- The Washington Times - Monday, June 19, 2006

From combined dispatches

The Supreme Court refused yesterday to block part of the six-month-old Medicare prescription-drug program, a defeat for states that claim they may get stuck with the bill.

The court also said it would expand its review of a federal law banning some abortion procedures by deciding a California case on whether the law was too vague and imposed a burden on women.

Justices declined without comment to temporarily stop part of the law that added a prescription-drug benefit to Medicare, the federal health insurance program for the elderly and disabled. States were contesting a requirement that they pay the federal government for some expenses.

The justices also said that the fight belonged in a lower court, not the Supreme Court.

The 2003 law went into effect Jan. 1. About 43 million people are eligible for the benefit, although some missed a May deadline to sign up and may face a penalty.

Texas, Kentucky, Maine, Missouri and New Jersey called on the justices to issue an injunction and to allow them to bring the appeal. The justices rejected both requests without explanation.

Ten other states also filed briefs with the court claiming the program threatens state independence: Alaska, Arizona, Connecticut, Kansas, Mississippi, New Hampshire, Ohio, Oklahoma, South Carolina and Vermont.

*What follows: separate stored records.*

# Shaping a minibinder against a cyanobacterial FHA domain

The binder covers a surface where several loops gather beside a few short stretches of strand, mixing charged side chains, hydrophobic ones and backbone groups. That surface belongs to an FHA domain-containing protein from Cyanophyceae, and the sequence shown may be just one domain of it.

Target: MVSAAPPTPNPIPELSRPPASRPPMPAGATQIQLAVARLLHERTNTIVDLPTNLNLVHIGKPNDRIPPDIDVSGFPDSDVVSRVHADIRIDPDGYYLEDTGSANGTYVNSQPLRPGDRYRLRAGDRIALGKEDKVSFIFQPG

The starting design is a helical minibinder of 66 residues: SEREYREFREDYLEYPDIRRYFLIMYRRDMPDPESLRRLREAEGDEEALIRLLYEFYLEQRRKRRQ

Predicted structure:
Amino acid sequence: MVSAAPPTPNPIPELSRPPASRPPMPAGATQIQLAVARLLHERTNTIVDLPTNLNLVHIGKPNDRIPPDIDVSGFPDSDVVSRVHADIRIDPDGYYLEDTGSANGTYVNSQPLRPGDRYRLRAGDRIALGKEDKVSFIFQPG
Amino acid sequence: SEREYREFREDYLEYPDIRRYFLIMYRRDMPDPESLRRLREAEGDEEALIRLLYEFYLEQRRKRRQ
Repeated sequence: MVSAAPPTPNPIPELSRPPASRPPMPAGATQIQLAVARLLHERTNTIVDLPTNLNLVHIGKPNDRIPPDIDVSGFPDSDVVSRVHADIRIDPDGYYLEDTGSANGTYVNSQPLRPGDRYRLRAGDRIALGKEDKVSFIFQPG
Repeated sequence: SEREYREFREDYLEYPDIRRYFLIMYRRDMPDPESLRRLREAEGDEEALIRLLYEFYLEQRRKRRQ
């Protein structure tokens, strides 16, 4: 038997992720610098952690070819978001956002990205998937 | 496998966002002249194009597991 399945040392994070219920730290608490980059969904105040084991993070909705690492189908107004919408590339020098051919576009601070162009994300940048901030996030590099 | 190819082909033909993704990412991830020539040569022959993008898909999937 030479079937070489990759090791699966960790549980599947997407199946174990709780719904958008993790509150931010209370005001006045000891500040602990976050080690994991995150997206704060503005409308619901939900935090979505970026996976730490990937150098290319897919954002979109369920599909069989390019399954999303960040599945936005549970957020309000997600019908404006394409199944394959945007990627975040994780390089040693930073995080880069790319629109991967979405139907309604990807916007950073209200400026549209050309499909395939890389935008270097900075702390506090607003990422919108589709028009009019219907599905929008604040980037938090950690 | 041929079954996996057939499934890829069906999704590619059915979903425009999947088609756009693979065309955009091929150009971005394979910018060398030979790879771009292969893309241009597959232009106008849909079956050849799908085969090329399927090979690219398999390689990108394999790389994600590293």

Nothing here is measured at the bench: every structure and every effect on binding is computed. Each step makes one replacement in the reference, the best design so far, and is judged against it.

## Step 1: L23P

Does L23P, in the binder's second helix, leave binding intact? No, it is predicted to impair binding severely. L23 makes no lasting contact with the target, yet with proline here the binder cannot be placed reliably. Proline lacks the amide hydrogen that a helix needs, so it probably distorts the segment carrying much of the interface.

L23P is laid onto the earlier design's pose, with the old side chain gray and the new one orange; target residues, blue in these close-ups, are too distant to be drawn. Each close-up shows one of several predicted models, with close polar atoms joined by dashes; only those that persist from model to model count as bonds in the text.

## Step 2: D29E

State lawsuits against the federal government can be filed directly with the Supreme Court, or begin in lower courts. The Bush administration told the justices that this case belonged in a lower court, and that states should actually receive more money, not less, under the law.

“The states cannot establish that the [law] … will cause them any financial hardship at all,” Solicitor General Paul Clement wrote.

The contested part of the law involves a provision that requires states to pay the federal government part of the money they are expected to save because they no longer must pay for drugs for people enrolled in both Medicare and Medicaid.

People who were covered previously by state Medicaid programs are part of the new program.

The review of the abortion procedures law in California could show whether the court’s two newest members, Chief Justice John G. Roberts Jr. and Justice Samuel A. Alito Jr., both conservatives appointed by President Bush, are willing to restrict abortion rights.

The justices had in February agreed to rule on a Nebraska case on whether the Partial-Birth Abortion Ban Act of 2003 is unconstitutional because it lacks an exception to protect the health of a pregnant woman.

The California case involved additional issues on whether the law imposed an undue burden on a woman’s right to seek an abortion and whether it is unconstitutionally vague. A U.S. appeals court declared the law unconstitutional and upheld an injunction barring its enforcement.

Jay Sekulow, chief counsel of the American Center for Law and Justice, a group opposed to abortion, said, “The Supreme Court took a significant step today that clearly puts the issue of partial-birth abortion front and center.”